The claims of frequent burning mainly cover parts of south-eastern Australia between Tasmania and Brisbane, but do
not deal with particular regions in a systematic way. They generally refer to one type of vegetation formation grassy woodland,
which mainly occurs on clayey soils in drier coastal valleys, on non-siliceous soils on the undulating tablelands and on the
western slopes. The explorers may have favoured travelling through these areas because they occur near rivers (water), had
an open understorey and because some explorers were employed to seek out suitable grazing lands.
Using three historical
estimates of tree density in grassy woodlands, we estimate there was an average of 30 large trees/ha spaced about one tree
width apart. We found frequent references in the explorers' journals to vegetation containing a dense understorey including
coastal heath, shrublands, rainforest and dense eucalypt forests. We found no evidence that most of south-east Australia's
vegetation was annually burnt by Aboriginal people and provide examples where explorers' notes about fire have been misinterpreted
or inappropriately extrapolated.
While some journal entries reveal that Aboriginal people used fire for cooking and
burning the bush, the extent, frequency and season of their use of fire is largely unknown, particularly for southern Australia.
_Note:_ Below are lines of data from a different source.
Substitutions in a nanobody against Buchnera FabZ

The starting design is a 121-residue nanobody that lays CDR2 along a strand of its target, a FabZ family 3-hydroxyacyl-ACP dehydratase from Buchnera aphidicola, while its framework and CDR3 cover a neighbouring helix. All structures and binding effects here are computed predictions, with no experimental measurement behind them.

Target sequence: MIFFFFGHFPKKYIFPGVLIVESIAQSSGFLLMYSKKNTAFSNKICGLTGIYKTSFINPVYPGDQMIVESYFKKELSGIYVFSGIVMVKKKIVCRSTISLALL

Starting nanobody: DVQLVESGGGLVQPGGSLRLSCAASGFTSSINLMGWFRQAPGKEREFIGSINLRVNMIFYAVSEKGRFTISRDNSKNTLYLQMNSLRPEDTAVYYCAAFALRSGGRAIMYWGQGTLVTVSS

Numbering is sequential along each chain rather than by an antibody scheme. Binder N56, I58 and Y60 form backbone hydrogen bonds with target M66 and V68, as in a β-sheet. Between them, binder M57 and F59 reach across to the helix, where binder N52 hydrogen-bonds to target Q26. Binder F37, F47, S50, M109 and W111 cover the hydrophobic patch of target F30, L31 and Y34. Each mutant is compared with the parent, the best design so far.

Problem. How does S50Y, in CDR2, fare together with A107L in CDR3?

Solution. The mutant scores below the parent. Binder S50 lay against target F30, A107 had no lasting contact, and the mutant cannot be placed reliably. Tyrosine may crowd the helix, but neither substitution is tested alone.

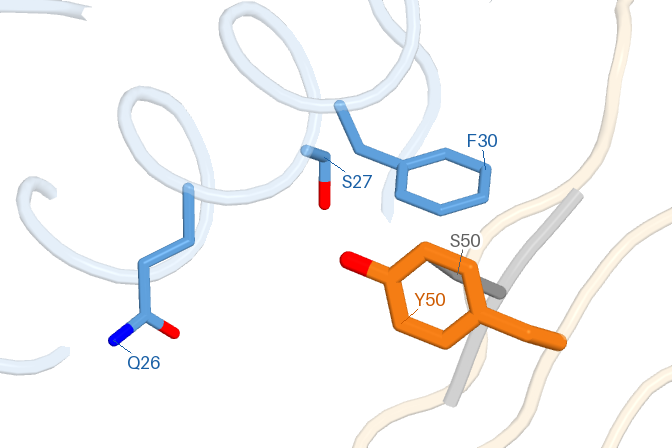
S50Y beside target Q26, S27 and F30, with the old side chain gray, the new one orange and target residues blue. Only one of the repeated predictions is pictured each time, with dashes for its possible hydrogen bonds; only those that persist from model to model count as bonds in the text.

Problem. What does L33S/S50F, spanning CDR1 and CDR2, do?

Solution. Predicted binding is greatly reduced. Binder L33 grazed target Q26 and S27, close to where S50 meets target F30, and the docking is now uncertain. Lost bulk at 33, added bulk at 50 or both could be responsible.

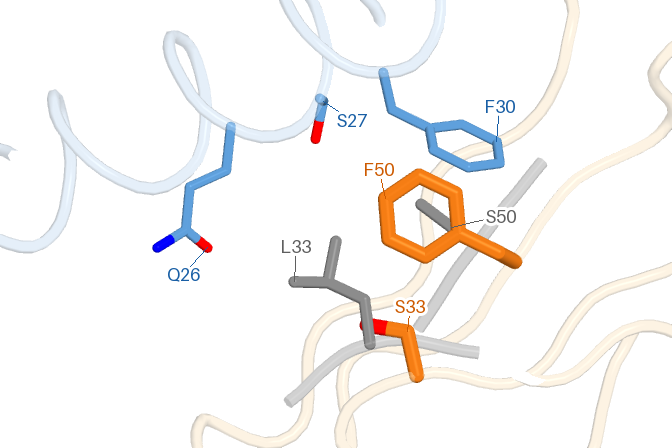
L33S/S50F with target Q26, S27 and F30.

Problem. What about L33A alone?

Vegetation types such as rainforest, wet sclerophyll eucalypt forest, alpine shrublands and herbfields, and inland chenopod
shrublands, along with a range of plant and animal species, would now be rarer or extinct if they had been burnt every few
years over the thousands of years of Aboriginal occupation.
Furthermore, much evidence has been ignored that points
to climate as being the main determinant in vegetation change over millions of years, with major changes occurring since the
onset of aridity in the Miocene ( 24 to 5 million years ago) but continuing through the last ice age, which coincided with
the occupation of Australia by Aboriginal people.
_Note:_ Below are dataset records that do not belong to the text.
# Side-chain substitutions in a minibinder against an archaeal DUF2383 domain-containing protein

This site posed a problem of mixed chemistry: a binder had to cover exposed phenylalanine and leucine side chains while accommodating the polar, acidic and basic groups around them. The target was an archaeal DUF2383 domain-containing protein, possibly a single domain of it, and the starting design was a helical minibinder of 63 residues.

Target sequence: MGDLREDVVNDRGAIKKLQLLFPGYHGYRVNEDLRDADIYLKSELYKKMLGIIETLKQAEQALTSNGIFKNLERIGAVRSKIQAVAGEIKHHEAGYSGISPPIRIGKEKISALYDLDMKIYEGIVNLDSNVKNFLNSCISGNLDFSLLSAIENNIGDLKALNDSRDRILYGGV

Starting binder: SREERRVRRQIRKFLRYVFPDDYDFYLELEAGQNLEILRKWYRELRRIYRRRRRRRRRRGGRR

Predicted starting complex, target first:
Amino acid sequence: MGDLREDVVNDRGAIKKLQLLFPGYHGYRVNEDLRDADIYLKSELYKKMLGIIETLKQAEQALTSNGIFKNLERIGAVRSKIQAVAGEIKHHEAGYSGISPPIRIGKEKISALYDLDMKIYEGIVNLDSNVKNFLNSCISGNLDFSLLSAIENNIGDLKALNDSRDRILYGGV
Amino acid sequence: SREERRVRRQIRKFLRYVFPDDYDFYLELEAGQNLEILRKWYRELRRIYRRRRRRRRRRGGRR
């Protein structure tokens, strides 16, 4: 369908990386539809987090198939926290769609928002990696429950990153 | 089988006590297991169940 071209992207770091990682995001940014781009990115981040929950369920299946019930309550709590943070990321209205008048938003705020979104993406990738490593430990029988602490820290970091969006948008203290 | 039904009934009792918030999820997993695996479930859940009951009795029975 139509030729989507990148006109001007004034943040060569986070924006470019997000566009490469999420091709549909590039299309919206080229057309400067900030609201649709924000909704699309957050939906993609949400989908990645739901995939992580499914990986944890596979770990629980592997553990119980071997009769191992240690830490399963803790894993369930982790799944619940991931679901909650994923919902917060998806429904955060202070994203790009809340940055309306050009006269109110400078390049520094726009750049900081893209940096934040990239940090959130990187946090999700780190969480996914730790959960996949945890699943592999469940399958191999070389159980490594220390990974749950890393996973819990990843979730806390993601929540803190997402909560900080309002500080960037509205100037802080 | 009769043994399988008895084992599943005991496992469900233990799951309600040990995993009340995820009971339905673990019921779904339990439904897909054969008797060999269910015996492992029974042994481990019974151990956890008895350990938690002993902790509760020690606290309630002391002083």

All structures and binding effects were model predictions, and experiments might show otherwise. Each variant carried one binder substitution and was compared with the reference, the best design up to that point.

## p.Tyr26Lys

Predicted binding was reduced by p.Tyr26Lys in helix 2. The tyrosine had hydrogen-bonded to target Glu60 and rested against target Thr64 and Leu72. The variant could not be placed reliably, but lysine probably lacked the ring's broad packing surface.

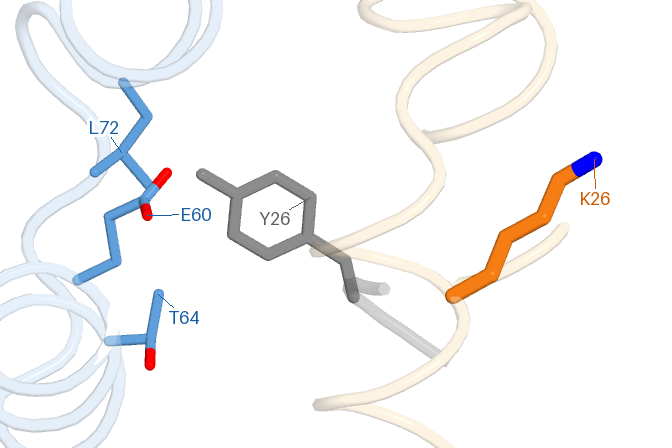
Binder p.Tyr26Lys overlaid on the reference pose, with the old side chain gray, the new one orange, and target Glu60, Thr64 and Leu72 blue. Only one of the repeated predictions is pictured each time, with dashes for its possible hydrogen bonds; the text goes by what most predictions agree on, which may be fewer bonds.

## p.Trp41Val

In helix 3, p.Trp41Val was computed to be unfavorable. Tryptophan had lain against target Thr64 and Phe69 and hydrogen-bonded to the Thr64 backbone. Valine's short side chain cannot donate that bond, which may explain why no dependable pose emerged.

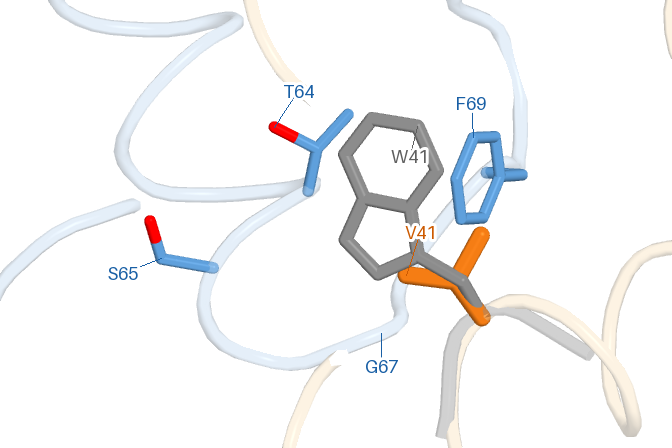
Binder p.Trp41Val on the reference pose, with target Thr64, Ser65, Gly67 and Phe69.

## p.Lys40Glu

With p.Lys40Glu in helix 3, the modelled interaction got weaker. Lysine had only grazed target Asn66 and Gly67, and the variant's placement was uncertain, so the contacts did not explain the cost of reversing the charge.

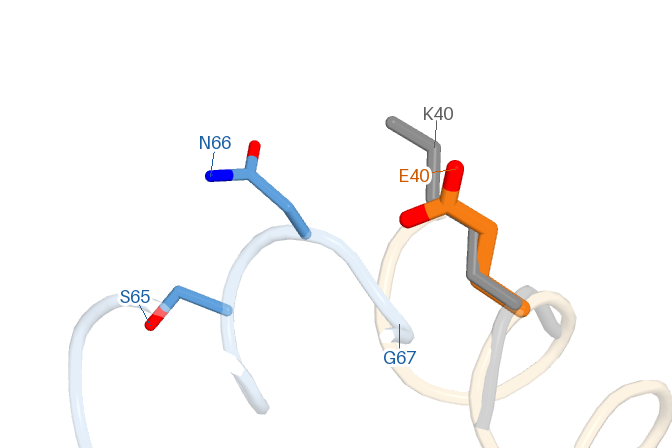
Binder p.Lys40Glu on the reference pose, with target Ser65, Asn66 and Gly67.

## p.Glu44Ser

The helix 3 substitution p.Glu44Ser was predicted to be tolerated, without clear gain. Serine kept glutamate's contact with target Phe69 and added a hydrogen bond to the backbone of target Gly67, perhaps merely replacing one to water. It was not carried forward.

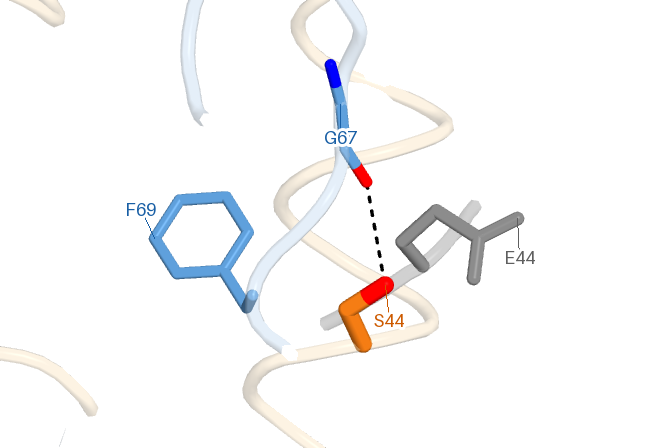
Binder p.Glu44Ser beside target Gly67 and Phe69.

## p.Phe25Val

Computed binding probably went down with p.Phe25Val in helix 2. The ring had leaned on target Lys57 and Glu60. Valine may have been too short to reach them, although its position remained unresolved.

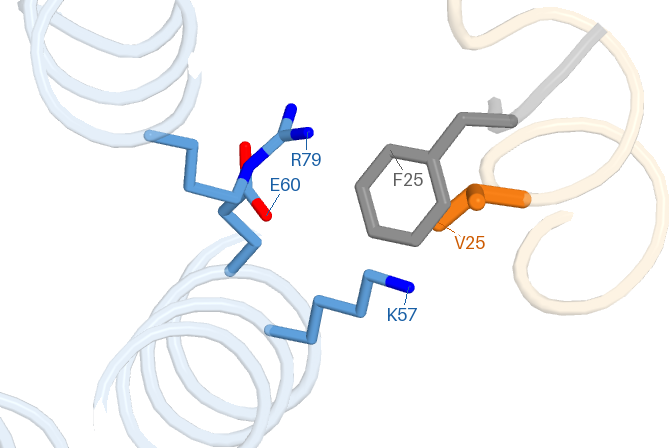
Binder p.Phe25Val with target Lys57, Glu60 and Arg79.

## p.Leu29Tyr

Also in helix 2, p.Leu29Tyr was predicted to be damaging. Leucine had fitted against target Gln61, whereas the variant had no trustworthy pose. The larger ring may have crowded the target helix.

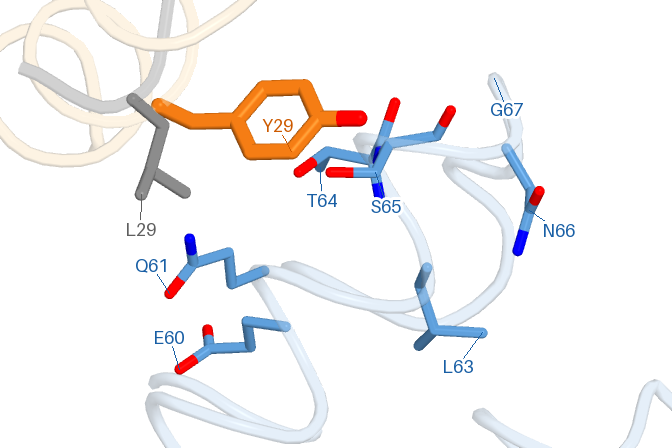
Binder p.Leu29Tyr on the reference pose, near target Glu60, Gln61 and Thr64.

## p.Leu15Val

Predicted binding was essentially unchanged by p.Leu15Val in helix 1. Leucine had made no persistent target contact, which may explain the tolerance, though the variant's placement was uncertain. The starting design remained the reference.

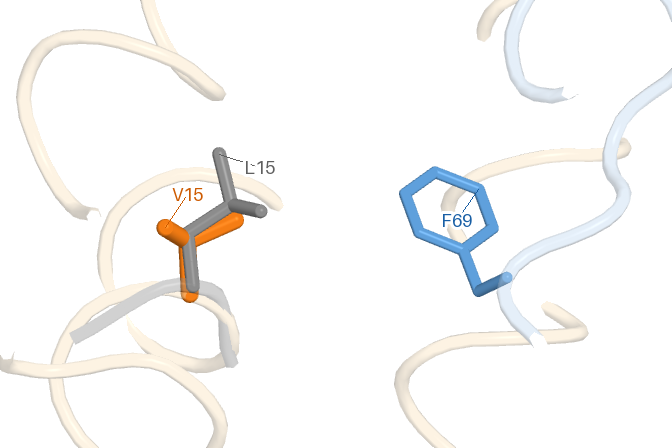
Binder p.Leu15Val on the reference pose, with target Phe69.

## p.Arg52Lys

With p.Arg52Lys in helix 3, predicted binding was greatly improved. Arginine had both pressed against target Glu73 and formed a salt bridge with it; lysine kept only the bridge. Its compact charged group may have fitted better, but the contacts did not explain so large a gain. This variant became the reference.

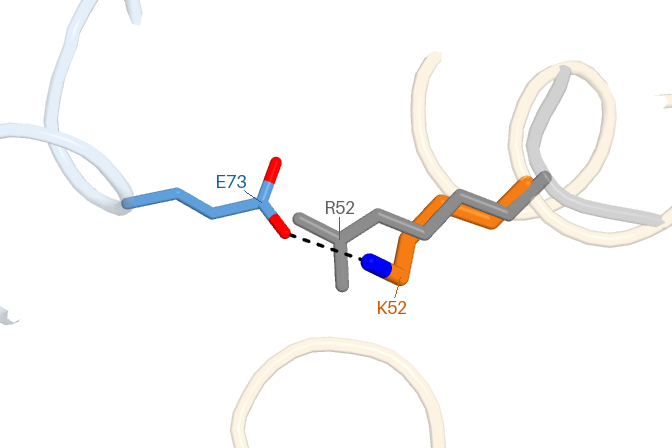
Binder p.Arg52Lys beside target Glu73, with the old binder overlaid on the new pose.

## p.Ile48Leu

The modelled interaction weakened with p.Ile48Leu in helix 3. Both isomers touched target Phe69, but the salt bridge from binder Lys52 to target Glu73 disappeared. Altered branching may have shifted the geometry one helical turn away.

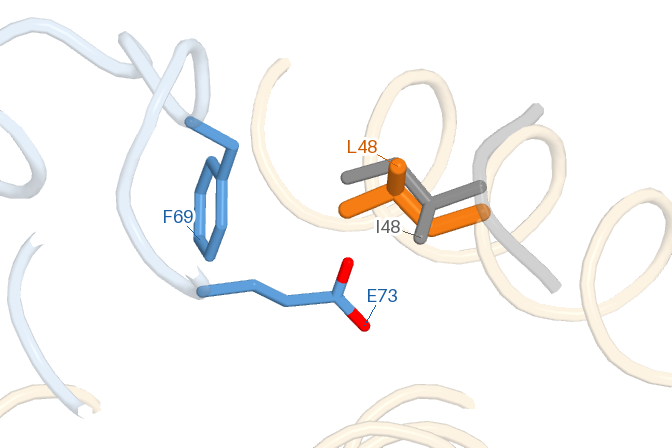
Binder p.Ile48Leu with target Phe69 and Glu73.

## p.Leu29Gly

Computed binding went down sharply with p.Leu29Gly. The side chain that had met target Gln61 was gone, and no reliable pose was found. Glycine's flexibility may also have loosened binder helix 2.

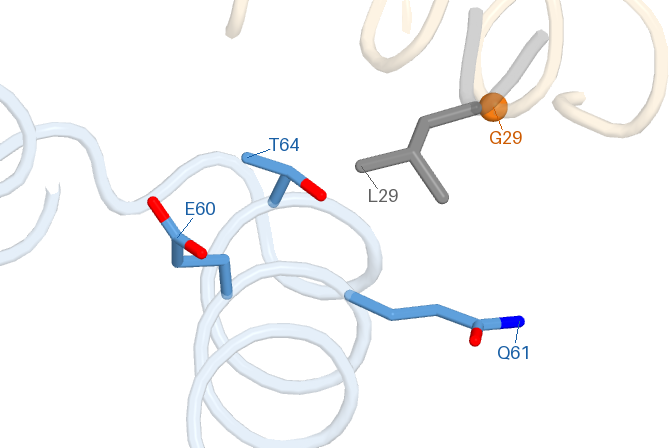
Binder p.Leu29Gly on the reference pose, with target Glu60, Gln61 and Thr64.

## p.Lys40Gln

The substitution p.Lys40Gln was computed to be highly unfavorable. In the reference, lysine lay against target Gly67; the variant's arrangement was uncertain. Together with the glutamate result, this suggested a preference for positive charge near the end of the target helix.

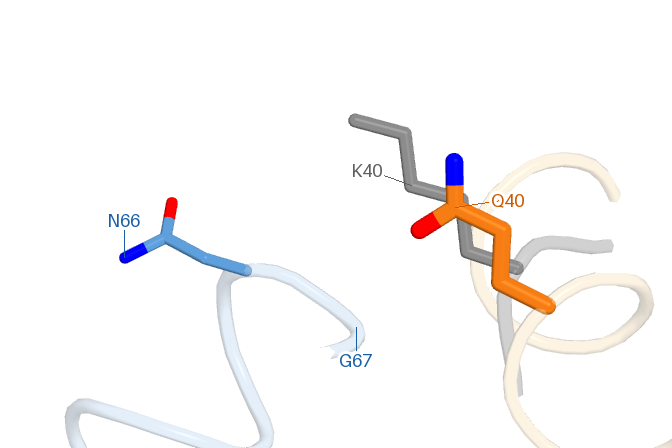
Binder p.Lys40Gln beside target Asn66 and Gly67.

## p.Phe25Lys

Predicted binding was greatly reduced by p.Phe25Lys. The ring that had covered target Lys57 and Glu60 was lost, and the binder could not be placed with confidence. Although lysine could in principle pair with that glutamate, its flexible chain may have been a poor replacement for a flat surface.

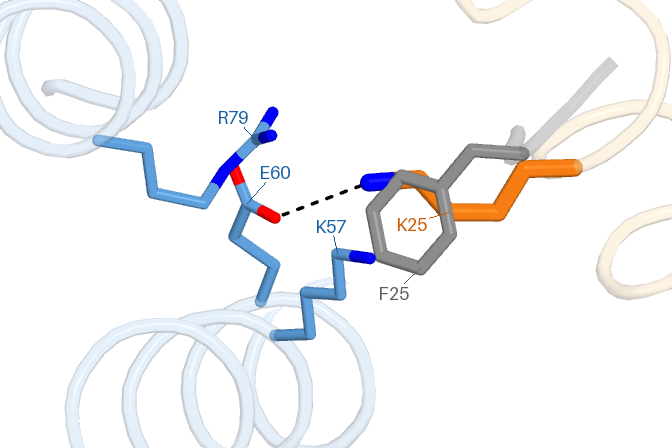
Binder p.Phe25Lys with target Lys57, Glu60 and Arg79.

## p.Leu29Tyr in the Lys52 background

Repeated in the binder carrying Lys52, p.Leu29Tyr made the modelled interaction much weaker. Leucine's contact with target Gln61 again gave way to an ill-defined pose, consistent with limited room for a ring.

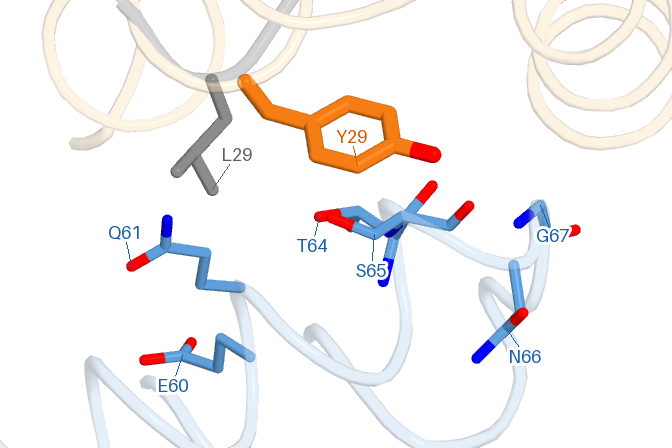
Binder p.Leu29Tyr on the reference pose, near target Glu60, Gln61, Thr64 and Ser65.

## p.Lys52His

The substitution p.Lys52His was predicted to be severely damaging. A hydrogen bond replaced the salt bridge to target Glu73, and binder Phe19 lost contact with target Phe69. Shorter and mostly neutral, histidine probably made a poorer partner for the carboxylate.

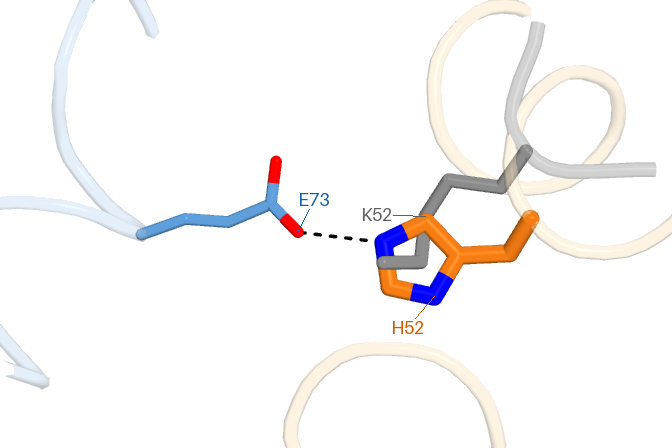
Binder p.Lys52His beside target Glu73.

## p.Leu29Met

The adaptation of many plant species to aridity, drought, low nutrient
soils and fire does not imply a requirement for them to be frequently burnt. South-eastern Australia's native vegetation is
now highly fragmented, after 200 years of clearing, stock grazing and weed invasion. Management of what remains of this vegetation
should be based on a scientific understanding of the functioning of ecosystems and the population dynamics of a range of plant
and animal species."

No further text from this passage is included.